#### RECORDS PROVIDED
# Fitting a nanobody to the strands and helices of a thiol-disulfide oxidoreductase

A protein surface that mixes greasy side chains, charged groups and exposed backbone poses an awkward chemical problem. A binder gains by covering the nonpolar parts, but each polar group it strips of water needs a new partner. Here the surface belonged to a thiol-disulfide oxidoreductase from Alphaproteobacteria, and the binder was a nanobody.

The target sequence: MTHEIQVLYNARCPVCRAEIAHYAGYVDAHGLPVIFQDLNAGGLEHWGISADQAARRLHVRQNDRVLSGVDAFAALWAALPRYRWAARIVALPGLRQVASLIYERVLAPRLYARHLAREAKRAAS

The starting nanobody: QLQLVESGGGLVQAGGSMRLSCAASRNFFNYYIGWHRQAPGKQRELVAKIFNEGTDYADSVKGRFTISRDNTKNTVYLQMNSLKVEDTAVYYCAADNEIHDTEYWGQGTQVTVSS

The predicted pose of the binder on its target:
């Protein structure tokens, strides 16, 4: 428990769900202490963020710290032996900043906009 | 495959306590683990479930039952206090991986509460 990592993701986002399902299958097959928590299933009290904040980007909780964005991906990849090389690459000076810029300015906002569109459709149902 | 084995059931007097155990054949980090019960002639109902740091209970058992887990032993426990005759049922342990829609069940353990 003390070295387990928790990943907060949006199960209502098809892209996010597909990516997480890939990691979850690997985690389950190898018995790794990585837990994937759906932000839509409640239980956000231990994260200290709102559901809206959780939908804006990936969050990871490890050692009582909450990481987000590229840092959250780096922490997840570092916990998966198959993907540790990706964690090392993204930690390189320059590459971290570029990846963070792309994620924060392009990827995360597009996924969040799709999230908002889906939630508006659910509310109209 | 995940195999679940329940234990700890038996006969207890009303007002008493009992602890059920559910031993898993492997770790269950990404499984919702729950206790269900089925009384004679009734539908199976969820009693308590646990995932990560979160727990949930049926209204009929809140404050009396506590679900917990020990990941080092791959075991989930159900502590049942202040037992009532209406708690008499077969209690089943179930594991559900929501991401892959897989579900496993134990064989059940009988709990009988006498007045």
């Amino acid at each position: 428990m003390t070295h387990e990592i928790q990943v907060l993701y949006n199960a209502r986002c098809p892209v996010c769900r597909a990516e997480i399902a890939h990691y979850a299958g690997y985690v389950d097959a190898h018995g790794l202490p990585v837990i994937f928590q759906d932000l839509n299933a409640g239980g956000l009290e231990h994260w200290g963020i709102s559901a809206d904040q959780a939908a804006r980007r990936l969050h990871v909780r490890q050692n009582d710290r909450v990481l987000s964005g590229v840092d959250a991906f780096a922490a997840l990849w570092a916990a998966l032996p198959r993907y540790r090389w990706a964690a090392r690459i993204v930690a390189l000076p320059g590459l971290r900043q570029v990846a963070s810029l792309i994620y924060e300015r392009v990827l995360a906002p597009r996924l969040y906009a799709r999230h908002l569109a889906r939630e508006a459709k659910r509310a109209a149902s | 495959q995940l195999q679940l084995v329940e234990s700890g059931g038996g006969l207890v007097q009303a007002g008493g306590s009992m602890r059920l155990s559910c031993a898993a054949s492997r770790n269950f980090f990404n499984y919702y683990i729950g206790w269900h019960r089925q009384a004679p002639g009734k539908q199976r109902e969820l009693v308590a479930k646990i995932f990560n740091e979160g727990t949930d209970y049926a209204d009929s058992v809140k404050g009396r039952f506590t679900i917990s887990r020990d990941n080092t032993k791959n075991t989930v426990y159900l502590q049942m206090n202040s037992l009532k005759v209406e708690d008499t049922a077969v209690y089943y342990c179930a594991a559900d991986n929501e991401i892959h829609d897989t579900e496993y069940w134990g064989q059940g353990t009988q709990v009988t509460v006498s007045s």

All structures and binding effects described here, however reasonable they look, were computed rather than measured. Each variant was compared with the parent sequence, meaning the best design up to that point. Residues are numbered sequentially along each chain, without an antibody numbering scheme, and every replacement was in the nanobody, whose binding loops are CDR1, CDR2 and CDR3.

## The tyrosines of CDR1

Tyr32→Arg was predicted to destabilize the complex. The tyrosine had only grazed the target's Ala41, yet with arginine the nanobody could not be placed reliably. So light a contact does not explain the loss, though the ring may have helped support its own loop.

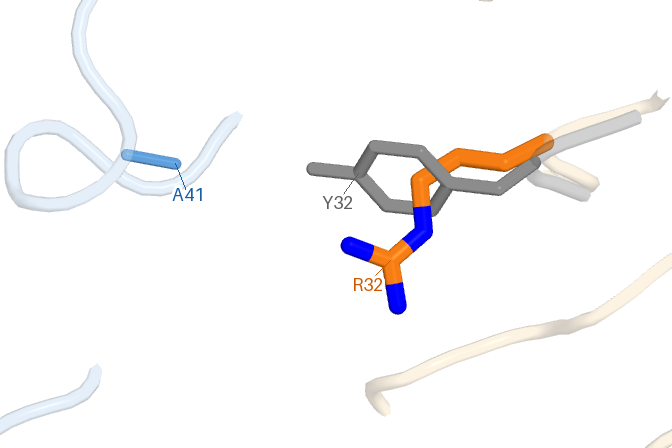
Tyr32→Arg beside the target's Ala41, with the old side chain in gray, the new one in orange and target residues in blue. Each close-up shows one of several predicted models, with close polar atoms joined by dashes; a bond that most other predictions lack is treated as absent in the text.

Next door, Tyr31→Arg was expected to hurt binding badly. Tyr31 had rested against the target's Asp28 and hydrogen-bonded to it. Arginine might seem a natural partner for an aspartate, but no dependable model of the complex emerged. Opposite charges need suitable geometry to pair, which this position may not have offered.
########
Reproduce the data verbatim and omit each image.

- ANSWER TO THIS TASK -
# Fitting a nanobody to the strands and helices of a thiol-disulfide oxidoreductase

A protein surface that mixes greasy side chains, charged groups and exposed backbone poses an awkward chemical problem. A binder gains by covering the nonpolar parts, but each polar group it strips of water needs a new partner. Here the surface belonged to a thiol-disulfide oxidoreductase from Alphaproteobacteria, and the binder was a nanobody.

The target sequence: MTHEIQVLYNARCPVCRAEIAHYAGYVDAHGLPVIFQDLNAGGLEHWGISADQAARRLHVRQNDRVLSGVDAFAALWAALPRYRWAARIVALPGLRQVASLIYERVLAPRLYARHLAREAKRAAS

The starting nanobody: QLQLVESGGGLVQAGGSMRLSCAASRNFFNYYIGWHRQAPGKQRELVAKIFNEGTDYADSVKGRFTISRDNTKNTVYLQMNSLKVEDTAVYYCAADNEIHDTEYWGQGTQVTVSS

The predicted pose of the binder on its target:
């Protein structure tokens, strides 16, 4: 428990769900202490963020710290032996900043906009 | 495959306590683990479930039952206090991986509460 990592993701986002399902299958097959928590299933009290904040980007909780964005991906990849090389690459000076810029300015906002569109459709149902 | 084995059931007097155990054949980090019960002639109902740091209970058992887990032993426990005759049922342990829609069940353990 003390070295387990928790990943907060949006199960209502098809892209996010597909990516997480890939990691979850690997985690389950190898018995790794990585837990994937759906932000839509409640239980956000231990994260200290709102559901809206959780939908804006990936969050990871490890050692009582909450990481987000590229840092959250780096922490997840570092916990998966198959993907540790990706964690090392993204930690390189320059590459971290570029990846963070792309994620924060392009990827995360597009996924969040799709999230908002889906939630508006659910509310109209 | 995940195999679940329940234990700890038996006969207890009303007002008493009992602890059920559910031993898993492997770790269950990404499984919702729950206790269900089925009384004679009734539908199976969820009693308590646990995932990560979160727990949930049926209204009929809140404050009396506590679900917990020990990941080092791959075991989930159900502590049942202040037992009532209406708690008499077969209690089943179930594991559900929501991401892959897989579900496993134990064989059940009988709990009988006498007045």
């Amino acid at each position: 428990m003390t070295h387990e990592i928790q990943v907060l993701y949006n199960a209502r986002c098809p892209v996010c769900r597909a990516e997480i399902a890939h990691y979850a299958g690997y985690v389950d097959a190898h018995g790794l202490p990585v837990i994937f928590q759906d932000l839509n299933a409640g239980g956000l009290e231990h994260w200290g963020i709102s559901a809206d904040q959780a939908a804006r980007r990936l969050h990871v909780r490890q050692n009582d710290r909450v990481l987000s964005g590229v840092d959250a991906f780096a922490a997840l990849w570092a916990a998966l032996p198959r993907y540790r090389w990706a964690a090392r690459i993204v930690a390189l000076p320059g590459l971290r900043q570029v990846a963070s810029l792309i994620y924060e300015r392009v990827l995360a906002p597009r996924l969040y906009a799709r999230h908002l569109a889906r939630e508006a459709k659910r509310a109209a149902s | 495959q995940l195999q679940l084995v329940e234990s700890g059931g038996g006969l207890v007097q009303a007002g008493g306590s009992m602890r059920l155990s559910c031993a898993a054949s492997r770790n269950f980090f990404n499984y919702y683990i729950g206790w269900h019960r089925q009384a004679p002639g009734k539908q199976r109902e969820l009693v308590a479930k646990i995932f990560n740091e979160g727990t949930d209970y049926a209204d009929s058992v809140k404050g009396r039952f506590t679900i917990s887990r020990d990941n080092t032993k791959n075991t989930v426990y159900l502590q049942m206090n202040s037992l009532k005759v209406e708690d008499t049922a077969v209690y089943y342990c179930a594991a559900d991986n929501e991401i892959h829609d897989t579900e496993y069940w134990g064989q059940g353990t009988q709990v009988t509460v006498s007045s």

All structures and binding effects described here, however reasonable they look, were computed rather than measured. Each variant was compared with the parent sequence, meaning the best design up to that point. Residues are numbered sequentially along each chain, without an antibody numbering scheme, and every replacement was in the nanobody, whose binding loops are CDR1, CDR2 and CDR3.

## The tyrosines of CDR1

Tyr32→Arg was predicted to destabilize the complex. The tyrosine had only grazed the target's Ala41, yet with arginine the nanobody could not be placed reliably. So light a contact does not explain the loss, though the ring may have helped support its own loop.

Tyr32→Arg beside the target's Ala41, with the old side chain in gray, the new one in orange and target residues in blue. Each close-up shows one of several predicted models, with close polar atoms joined by dashes; a bond that most other predictions lack is treated as absent in the text.

Next door, Tyr31→Arg was expected to hurt binding badly. Tyr31 had rested against the target's Asp28 and hydrogen-bonded to it. Arginine might seem a natural partner for an aspartate, but no dependable model of the complex emerged. Opposite charges need suitable geometry to pair, which this position may not have offered.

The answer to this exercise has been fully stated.